The invention discloses a preparation method of a rimantadine hydrochloride preparation. The preparation method comprises the following steps: preparation of 1-bromoadamantane, preparation of amantadecanoic acid, preparation of adamantanecarbonyl chloride, preparation of adamantyl methy ketone, preparation of 1-amantadine methyl ketone oxime, preparation of rimantadine hydrochloride, and preparation of the rimantadine hydrochloride preparation. The preparation of adamantyl methy ketone comprises the following steps: adding (CH3)3Sb and nickelous formate into a flask; dropwise adding an acetonitrile solution of adamantanecarbonyl chloride, wherein adamantanecarbonyl chloride reacts with (CH3)3Sb to generate adamantyl methy ketone; after reaction, pouring a reaction liquid into ice water; and filtering and drying the mixture to obtain a light yellow precipitate, thereby obtaining the adamantyl methy ketone. The preparation method has the beneficial effects that the preparation method ofrimantadine hydrochloride preparation is good in environmental protection, mild in condition of a synthetic method, simple and feasible in process and high in product yield.

Synthesizing method of rimantadine hydrochloride

The invention discloses a synthesizing method of rimantadine hydrochloride. The synthesizing method comprises the following steps of preparing of 1-bromoadamantane, preparing of adamantane carboxylicacid, preparing of adamantanecarbonyl chloride, preparing of adamantyl methyl ketone, preparing of 1-amantadine methyl ketone oxime, preparing of rimantadine hydrochloride, and preparing of a rimantadine hydrochloride preparation; in the preparing process of adamantyl methyl ketone: adding trimethylaluminum and cerium formate into a flask, then dripping a benzene solution of adamantanecarbonyl chloride, and enabling the adamantanecarbonyl chloride and the trimethylaluminum to react and generate adamantyl methyl ketone; after reaction is finished, pouring a reaction solution into ice water, filtering and drying, so as to obtain a light yellow precipitate, namely the adamantyl methyl ketone. The synthesizing method has the beneficial effects that the conditions are mild, and the technology is simple and feasible; the usage amount of catalyst is small, the environment-friendly effect is realized, and the yield of product is high.

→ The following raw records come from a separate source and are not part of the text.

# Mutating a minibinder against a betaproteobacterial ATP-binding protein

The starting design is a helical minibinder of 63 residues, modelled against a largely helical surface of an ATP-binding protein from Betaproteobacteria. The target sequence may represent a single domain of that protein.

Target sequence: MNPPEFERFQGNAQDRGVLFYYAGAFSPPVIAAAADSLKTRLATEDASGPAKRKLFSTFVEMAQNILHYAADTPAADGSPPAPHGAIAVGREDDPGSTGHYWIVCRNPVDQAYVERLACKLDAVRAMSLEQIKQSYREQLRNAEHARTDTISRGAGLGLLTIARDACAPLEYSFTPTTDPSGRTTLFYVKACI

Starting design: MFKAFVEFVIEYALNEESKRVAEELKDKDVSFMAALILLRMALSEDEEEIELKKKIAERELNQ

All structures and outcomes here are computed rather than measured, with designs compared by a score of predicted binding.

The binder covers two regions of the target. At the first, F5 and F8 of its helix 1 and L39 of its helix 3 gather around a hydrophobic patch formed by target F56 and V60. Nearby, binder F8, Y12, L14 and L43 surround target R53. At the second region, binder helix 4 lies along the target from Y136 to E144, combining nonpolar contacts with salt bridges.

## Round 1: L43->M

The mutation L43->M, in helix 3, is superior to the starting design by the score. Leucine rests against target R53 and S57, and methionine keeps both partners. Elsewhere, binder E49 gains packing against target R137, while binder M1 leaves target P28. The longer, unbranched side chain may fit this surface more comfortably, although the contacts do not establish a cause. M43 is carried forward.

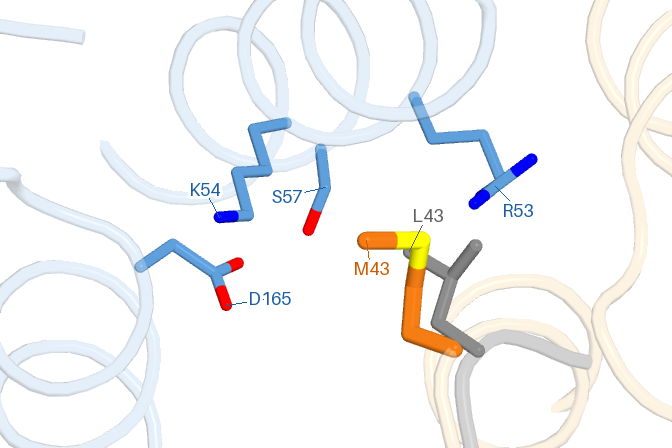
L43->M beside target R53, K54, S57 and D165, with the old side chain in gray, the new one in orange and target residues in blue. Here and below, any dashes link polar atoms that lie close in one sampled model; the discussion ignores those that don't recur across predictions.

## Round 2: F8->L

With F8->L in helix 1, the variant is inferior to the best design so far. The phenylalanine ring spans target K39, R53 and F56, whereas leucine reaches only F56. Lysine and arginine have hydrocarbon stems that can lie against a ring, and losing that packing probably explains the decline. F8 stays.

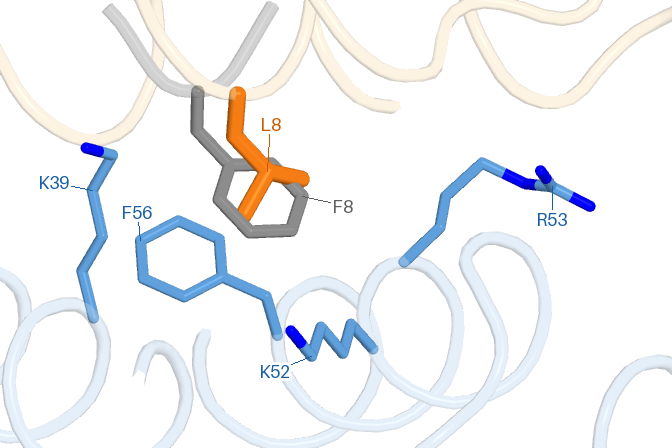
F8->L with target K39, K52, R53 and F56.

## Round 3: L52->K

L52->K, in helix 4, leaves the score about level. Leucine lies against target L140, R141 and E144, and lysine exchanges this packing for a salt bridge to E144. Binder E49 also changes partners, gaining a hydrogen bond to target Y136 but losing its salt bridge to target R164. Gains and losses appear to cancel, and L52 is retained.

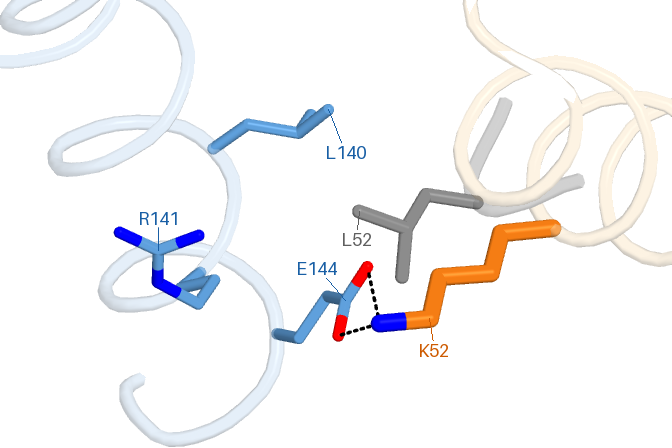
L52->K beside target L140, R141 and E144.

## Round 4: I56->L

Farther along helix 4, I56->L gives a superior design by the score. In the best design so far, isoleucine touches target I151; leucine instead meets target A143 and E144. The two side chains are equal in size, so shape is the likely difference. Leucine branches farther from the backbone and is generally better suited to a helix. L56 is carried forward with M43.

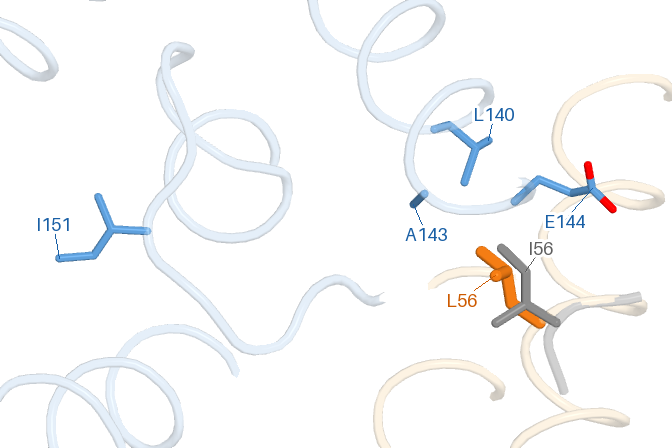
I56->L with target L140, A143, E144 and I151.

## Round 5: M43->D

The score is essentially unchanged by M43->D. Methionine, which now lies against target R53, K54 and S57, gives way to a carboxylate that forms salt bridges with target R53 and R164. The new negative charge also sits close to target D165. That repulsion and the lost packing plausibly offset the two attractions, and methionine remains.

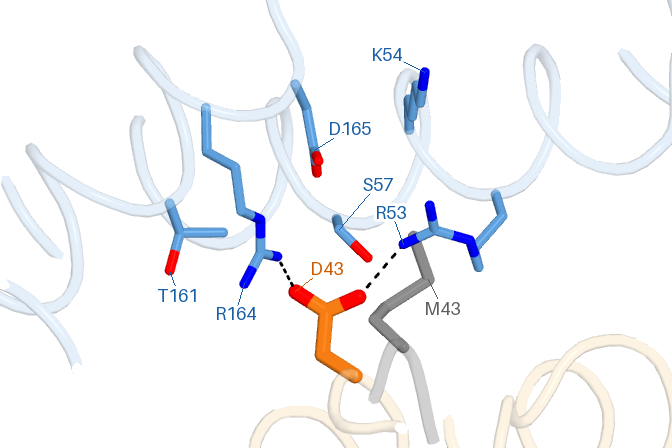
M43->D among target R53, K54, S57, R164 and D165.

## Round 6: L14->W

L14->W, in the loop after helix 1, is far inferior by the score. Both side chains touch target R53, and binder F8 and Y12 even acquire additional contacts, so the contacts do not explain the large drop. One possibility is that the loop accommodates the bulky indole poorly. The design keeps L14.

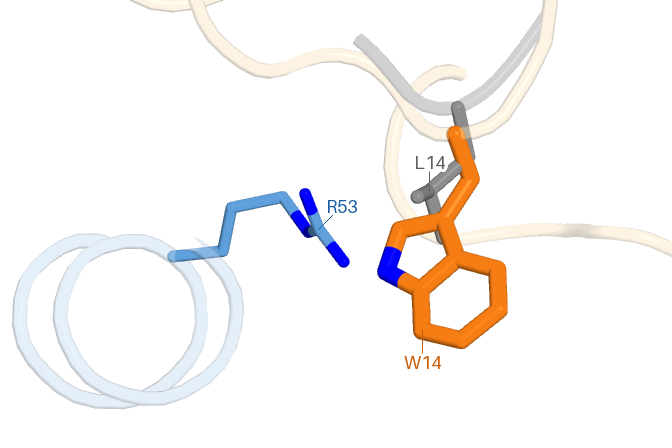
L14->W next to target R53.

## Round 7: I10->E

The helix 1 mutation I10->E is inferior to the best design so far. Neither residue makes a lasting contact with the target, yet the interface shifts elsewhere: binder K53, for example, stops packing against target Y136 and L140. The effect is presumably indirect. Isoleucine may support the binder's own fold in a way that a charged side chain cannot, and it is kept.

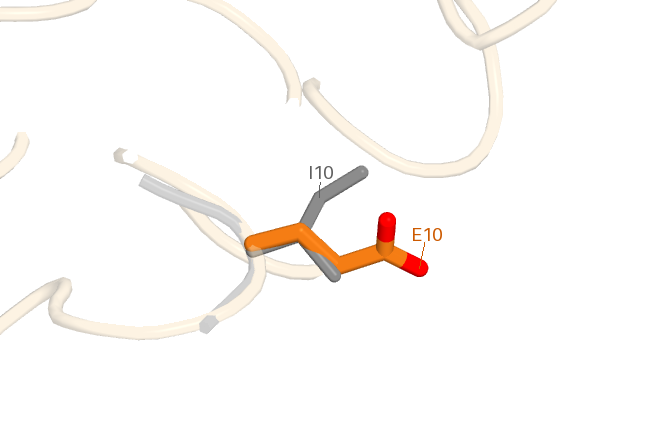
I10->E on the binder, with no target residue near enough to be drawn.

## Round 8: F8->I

A kind of anti-influenza virus preparation

The present invention discloses an anti-influenza virus preparation, including 1 - bromo adamantane preparation, adamantane formic acid preparation, adamantane chloride preparation, adamantane methyl preparation, 1 - adamantane methyl oxime preparation, hydrochloric acid rimantadine preparation, anti-influenza virus preparation, wherein the adamantane methyl preparation steps are as follows: in the flask to join the three trimethylaluminum, formic acid cerium, then dropwise adamantane formyl chloride [...], the adamantane chloride with three methyl aluminum reaction generating adamantane methyl ketone, after the reaction is completed in the reaction liquid into ice water, then filtering, drying, the resulting pale yellow precipitate adamantane methyl ketone. The beneficial effects: preparation method of this invention mild condition, the process is simple and feasible, high product yield, the system anti- influenza virus preparation can be effective prevention and treatment of type a/b influenza virus infection, also can effectively alleviate the symptoms of the common cold.